Records contained in a dataset:
◇ ◇ ◇ ◇ ◇
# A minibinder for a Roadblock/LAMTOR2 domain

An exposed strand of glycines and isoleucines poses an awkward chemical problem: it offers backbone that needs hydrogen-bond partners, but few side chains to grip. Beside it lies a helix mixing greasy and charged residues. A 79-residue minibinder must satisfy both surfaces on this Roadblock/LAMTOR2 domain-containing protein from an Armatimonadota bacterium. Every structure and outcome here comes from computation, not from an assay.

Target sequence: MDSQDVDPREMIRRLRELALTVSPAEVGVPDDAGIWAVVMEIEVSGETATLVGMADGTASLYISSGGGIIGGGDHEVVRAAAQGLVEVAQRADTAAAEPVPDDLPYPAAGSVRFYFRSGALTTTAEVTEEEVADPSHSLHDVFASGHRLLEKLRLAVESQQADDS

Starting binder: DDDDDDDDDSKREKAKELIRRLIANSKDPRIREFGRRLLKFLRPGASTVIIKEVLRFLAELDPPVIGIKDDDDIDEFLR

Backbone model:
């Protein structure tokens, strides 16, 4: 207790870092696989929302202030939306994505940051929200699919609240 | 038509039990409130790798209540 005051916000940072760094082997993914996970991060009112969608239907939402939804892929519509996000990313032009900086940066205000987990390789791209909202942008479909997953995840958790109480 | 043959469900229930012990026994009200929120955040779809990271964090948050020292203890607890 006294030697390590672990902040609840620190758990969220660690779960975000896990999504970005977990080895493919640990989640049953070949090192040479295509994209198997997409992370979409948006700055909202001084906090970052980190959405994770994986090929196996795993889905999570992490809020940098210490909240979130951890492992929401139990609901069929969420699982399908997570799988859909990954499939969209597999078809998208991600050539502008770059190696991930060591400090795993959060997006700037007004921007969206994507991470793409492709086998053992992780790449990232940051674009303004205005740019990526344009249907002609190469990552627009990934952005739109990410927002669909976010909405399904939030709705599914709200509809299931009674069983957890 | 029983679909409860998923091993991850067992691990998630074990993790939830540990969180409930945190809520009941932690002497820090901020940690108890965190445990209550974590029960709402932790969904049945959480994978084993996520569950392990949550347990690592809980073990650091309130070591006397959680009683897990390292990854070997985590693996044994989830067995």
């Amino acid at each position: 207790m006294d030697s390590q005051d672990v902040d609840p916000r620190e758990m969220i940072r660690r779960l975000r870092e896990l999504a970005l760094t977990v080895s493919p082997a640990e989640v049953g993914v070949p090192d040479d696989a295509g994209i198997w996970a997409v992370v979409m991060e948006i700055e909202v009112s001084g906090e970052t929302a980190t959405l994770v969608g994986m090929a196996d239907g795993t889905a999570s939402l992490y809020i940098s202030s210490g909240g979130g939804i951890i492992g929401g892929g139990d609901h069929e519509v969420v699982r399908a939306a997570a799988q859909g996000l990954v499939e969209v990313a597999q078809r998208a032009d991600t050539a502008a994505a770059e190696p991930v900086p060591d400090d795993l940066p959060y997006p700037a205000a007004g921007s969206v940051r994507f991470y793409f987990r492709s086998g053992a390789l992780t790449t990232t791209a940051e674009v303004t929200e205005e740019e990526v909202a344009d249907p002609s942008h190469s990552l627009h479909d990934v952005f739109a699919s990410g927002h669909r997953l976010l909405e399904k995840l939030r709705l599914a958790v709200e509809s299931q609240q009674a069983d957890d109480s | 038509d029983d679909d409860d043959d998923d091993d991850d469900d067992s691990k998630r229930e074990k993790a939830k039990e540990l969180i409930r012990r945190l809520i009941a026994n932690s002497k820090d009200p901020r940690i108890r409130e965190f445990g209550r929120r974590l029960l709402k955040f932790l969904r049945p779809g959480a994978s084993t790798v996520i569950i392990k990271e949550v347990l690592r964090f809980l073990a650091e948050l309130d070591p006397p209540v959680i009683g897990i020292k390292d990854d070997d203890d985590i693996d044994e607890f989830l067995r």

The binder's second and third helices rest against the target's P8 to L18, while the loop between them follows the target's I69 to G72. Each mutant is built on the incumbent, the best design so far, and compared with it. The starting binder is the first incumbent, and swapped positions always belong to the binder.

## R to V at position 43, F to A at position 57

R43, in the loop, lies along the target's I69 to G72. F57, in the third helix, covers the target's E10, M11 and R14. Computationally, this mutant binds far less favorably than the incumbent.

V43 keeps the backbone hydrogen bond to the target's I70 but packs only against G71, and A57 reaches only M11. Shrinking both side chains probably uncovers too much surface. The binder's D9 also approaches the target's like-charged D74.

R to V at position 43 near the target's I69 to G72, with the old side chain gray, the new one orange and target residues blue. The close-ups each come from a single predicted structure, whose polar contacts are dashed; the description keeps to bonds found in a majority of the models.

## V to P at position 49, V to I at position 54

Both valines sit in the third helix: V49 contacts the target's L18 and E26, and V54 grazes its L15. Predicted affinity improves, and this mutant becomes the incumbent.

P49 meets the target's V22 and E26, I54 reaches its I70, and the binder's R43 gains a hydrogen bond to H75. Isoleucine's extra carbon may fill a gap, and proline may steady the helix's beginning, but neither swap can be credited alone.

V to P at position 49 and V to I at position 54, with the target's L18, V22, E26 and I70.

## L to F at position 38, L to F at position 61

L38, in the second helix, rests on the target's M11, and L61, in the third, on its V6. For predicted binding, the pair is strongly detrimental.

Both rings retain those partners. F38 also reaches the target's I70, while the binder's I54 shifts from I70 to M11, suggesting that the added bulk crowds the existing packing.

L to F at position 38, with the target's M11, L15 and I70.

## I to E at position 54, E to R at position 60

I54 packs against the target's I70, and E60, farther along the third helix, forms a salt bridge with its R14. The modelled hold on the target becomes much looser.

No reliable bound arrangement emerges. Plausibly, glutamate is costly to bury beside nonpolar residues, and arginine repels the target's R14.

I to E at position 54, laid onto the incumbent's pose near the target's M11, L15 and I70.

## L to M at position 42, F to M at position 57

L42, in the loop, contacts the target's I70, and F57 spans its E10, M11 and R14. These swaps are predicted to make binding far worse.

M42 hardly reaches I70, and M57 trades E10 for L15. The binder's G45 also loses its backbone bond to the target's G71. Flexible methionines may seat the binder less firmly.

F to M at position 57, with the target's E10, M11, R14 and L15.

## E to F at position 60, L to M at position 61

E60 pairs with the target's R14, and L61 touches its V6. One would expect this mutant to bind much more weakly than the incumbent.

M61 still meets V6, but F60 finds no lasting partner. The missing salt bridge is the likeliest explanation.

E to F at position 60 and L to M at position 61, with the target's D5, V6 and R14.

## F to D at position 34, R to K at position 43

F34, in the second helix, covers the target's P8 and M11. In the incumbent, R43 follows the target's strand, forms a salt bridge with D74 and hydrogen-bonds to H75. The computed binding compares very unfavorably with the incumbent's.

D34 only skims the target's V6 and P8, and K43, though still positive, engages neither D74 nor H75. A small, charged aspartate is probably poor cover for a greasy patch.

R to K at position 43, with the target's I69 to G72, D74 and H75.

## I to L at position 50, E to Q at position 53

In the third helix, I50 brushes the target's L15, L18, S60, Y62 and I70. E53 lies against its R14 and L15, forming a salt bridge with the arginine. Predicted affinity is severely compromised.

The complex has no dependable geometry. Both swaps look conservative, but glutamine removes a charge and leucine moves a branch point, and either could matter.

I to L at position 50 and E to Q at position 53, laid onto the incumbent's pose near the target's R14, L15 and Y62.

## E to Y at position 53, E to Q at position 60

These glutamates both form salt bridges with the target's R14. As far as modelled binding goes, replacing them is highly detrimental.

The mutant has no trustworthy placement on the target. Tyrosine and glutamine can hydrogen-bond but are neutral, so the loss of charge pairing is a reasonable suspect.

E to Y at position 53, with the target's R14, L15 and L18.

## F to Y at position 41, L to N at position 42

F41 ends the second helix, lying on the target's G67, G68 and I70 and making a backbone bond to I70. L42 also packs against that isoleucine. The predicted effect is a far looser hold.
◇ ◇ ◇ ◇ ◇
Lines containing "loop" in the records above: how many are there? Give only the number.

**Completed exercise**
3